▶ EXERCISE:
Below are records. Find each line in them that holds the word "aspartate" and copy it.
____________
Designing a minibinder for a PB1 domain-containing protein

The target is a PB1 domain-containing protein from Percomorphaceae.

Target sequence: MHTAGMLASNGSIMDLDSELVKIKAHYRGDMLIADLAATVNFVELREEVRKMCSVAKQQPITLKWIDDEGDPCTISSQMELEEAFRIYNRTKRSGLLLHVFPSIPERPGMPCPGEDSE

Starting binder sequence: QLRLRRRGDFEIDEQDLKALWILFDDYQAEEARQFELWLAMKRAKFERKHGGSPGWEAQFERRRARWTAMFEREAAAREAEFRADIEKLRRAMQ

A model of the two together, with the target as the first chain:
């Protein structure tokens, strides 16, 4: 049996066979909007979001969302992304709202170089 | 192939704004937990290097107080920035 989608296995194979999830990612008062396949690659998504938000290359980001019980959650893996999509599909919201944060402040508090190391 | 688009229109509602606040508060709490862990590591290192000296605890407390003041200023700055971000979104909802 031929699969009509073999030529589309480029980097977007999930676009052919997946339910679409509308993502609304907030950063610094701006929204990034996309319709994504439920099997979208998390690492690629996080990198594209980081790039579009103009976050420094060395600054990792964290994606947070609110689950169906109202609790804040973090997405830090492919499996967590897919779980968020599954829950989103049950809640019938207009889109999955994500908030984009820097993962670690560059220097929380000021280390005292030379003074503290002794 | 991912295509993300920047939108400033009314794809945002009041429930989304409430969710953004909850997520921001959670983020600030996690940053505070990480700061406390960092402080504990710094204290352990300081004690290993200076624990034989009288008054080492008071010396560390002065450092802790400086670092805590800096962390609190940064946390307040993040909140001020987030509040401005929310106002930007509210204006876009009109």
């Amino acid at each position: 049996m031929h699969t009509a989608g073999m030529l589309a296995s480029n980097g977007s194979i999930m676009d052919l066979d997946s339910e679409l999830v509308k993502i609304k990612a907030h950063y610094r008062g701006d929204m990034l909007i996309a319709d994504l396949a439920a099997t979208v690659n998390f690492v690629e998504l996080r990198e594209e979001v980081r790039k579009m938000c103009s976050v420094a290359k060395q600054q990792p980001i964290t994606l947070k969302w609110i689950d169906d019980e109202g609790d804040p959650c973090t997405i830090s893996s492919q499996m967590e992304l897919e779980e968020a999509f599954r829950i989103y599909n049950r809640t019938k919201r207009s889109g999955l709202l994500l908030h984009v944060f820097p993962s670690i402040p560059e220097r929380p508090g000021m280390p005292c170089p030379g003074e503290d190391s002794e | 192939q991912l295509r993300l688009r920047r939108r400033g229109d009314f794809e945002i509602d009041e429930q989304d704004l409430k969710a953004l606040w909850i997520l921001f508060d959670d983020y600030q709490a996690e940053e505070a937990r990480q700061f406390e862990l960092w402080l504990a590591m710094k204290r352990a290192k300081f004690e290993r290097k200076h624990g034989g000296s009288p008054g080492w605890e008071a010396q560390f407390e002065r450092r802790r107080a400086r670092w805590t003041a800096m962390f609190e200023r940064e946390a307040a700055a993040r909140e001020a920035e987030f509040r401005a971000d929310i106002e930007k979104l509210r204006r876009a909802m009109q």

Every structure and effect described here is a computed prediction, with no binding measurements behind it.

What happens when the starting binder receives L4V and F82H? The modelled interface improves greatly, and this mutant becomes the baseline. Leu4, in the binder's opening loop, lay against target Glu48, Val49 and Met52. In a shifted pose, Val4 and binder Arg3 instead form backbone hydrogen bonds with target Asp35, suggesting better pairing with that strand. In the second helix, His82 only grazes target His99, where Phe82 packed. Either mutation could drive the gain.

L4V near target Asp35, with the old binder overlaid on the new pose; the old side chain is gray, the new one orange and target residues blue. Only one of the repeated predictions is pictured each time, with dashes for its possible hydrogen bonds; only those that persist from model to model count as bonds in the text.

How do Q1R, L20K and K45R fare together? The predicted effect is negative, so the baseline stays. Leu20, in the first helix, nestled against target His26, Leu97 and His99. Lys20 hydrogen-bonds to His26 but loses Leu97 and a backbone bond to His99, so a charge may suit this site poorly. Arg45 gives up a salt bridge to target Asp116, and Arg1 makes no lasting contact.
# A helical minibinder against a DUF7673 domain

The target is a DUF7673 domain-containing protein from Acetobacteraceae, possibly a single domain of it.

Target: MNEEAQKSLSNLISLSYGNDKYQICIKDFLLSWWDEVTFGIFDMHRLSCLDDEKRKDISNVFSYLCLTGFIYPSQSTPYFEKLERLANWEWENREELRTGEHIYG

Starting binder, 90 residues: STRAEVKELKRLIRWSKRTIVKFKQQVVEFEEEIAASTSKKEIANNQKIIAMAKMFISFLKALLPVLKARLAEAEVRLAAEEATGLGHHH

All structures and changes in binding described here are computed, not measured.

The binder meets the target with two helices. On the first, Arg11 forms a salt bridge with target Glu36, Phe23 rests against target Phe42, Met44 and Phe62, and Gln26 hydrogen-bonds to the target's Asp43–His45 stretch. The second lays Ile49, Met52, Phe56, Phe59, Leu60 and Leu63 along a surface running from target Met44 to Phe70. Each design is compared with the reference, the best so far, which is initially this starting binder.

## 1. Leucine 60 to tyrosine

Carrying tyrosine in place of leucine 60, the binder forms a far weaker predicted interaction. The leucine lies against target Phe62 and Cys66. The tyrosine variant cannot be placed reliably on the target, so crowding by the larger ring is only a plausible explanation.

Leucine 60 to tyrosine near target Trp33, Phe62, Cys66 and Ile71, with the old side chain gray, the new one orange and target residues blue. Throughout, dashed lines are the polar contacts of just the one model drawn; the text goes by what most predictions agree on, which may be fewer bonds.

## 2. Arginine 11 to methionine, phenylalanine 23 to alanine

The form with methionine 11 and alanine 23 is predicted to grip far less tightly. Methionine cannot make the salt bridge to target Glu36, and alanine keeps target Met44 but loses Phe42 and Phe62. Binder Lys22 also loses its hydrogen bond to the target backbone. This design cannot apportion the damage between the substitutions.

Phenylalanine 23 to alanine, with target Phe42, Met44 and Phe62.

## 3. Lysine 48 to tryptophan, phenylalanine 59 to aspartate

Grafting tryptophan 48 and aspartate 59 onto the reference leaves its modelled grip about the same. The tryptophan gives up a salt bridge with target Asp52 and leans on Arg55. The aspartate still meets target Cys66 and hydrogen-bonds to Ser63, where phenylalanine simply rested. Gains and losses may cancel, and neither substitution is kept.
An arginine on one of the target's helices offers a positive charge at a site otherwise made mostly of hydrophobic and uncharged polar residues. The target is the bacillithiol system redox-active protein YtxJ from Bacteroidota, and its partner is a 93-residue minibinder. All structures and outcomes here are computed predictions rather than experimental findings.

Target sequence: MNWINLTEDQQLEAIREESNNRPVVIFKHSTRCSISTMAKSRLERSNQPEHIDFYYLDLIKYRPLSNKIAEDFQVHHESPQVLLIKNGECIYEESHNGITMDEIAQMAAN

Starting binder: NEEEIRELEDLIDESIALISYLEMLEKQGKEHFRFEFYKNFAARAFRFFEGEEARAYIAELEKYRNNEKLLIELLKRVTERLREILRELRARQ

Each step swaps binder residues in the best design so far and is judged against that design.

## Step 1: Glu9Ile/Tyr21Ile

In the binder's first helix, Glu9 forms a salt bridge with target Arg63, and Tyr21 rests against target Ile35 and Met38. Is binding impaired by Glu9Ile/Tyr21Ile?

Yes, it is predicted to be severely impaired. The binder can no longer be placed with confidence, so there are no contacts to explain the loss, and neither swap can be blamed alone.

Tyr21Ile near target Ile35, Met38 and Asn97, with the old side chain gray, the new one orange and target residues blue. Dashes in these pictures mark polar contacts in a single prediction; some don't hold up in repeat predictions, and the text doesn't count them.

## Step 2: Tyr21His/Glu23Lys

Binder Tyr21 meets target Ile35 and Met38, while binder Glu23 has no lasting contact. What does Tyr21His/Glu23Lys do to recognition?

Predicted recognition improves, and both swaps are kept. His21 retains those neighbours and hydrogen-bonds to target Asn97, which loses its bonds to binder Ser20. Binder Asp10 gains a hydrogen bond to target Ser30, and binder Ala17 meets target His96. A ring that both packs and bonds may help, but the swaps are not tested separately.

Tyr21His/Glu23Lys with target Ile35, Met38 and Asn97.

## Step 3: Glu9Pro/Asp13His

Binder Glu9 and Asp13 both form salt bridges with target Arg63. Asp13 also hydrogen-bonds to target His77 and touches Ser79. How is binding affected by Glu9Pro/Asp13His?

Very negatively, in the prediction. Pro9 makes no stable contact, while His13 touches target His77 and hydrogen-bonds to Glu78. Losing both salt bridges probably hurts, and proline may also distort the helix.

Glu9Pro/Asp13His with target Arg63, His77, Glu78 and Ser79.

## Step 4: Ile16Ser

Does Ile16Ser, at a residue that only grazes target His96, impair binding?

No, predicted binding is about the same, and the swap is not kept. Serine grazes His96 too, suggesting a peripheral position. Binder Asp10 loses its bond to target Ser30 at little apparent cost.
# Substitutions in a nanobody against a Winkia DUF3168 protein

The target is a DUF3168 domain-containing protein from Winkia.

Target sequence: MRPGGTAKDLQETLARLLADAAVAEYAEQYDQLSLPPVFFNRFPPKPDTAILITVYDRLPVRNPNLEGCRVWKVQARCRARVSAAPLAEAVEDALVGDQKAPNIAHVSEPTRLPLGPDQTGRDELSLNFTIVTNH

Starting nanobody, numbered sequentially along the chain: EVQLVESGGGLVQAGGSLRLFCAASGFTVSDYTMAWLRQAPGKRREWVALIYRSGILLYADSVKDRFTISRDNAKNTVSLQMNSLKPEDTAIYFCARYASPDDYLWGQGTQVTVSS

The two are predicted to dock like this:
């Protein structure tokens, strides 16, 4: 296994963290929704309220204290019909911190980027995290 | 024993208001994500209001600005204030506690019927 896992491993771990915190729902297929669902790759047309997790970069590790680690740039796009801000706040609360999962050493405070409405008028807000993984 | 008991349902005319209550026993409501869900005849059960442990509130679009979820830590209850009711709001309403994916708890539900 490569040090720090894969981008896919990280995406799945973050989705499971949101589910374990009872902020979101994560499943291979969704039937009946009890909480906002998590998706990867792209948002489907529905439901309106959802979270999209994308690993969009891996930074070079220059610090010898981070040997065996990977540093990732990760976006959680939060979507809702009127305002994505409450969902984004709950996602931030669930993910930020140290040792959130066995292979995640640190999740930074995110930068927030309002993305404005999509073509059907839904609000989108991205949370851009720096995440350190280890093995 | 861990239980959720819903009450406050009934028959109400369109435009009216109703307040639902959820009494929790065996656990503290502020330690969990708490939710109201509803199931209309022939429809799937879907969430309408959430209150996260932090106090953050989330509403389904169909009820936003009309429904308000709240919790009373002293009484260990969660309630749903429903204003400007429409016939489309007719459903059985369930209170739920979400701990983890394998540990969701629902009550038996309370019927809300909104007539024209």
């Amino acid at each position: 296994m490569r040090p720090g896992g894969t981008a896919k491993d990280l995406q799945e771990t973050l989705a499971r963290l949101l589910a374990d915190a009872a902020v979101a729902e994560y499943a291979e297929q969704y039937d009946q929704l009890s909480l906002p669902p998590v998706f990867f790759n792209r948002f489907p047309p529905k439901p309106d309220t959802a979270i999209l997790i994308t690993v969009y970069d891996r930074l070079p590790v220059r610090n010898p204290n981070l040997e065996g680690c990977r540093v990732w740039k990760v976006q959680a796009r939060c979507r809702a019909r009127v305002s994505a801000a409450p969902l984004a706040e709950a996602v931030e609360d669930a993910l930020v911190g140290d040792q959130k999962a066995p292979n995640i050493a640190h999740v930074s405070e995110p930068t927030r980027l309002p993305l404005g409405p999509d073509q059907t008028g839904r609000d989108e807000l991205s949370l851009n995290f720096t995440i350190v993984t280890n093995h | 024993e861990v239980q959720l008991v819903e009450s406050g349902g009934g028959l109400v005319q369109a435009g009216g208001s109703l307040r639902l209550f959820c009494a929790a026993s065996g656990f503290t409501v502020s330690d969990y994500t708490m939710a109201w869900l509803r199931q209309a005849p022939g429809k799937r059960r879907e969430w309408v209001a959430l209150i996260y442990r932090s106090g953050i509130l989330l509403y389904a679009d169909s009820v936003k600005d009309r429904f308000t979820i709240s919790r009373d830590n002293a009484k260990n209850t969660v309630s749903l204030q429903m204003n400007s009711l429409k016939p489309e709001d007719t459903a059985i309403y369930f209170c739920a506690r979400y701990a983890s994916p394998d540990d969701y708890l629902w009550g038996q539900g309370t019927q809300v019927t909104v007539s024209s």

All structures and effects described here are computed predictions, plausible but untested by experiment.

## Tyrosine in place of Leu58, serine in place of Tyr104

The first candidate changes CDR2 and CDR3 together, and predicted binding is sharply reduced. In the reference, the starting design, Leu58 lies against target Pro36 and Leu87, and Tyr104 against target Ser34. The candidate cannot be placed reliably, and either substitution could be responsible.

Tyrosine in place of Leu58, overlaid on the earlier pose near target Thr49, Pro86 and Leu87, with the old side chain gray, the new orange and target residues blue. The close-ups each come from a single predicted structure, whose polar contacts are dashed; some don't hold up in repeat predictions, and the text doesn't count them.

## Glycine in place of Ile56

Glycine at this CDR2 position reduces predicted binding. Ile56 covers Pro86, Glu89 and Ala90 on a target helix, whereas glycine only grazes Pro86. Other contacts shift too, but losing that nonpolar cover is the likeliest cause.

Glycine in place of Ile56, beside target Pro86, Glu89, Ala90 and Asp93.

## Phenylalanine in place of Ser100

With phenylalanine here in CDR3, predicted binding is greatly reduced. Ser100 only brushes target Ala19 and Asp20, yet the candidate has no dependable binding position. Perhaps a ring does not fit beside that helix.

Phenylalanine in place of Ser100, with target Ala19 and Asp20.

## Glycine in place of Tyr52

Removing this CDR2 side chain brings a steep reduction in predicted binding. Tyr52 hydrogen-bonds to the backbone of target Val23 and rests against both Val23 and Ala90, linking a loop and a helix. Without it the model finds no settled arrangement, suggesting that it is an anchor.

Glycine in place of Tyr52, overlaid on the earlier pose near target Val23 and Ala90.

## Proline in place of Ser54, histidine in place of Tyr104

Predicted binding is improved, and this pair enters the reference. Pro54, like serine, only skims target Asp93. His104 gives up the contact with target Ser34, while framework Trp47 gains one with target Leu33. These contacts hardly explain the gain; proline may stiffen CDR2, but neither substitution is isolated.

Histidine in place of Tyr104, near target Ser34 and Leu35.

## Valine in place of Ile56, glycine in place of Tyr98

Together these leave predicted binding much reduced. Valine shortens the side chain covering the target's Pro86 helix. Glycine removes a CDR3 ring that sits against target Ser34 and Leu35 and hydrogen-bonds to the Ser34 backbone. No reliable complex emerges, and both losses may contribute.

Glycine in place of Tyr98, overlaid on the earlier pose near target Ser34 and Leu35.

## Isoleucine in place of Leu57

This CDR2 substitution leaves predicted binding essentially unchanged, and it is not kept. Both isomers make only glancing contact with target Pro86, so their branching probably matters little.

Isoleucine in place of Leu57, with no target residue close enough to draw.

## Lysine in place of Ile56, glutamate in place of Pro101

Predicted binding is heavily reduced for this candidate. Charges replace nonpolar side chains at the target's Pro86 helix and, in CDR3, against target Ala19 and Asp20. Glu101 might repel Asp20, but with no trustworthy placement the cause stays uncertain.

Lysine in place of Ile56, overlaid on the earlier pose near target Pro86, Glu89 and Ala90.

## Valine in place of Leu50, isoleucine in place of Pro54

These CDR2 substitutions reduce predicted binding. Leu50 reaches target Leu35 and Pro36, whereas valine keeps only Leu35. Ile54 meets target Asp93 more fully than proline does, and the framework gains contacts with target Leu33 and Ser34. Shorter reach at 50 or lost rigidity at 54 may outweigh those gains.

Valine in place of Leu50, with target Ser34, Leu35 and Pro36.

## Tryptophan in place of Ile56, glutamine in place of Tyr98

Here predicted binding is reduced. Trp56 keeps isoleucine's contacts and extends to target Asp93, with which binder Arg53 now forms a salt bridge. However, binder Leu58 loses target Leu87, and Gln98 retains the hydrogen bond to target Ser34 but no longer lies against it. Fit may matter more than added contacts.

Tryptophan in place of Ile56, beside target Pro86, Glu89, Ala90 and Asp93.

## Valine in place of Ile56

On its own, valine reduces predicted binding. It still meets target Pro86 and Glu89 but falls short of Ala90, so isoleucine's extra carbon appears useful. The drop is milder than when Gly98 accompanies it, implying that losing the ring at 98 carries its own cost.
____________
▶ EXERCISE RESULT:
## 3. Lysine 48 to tryptophan, phenylalanine 59 to aspartate
Grafting tryptophan 48 and aspartate 59 onto the reference leaves its modelled grip about the same. The tryptophan gives up a salt bridge with target Asp52 and leans on Arg55. The aspartate still meets target Cys66 and hydrogen-bonds to Ser63, where phenylalanine simply rested. Gains and losses may cancel, and neither substitution is kept.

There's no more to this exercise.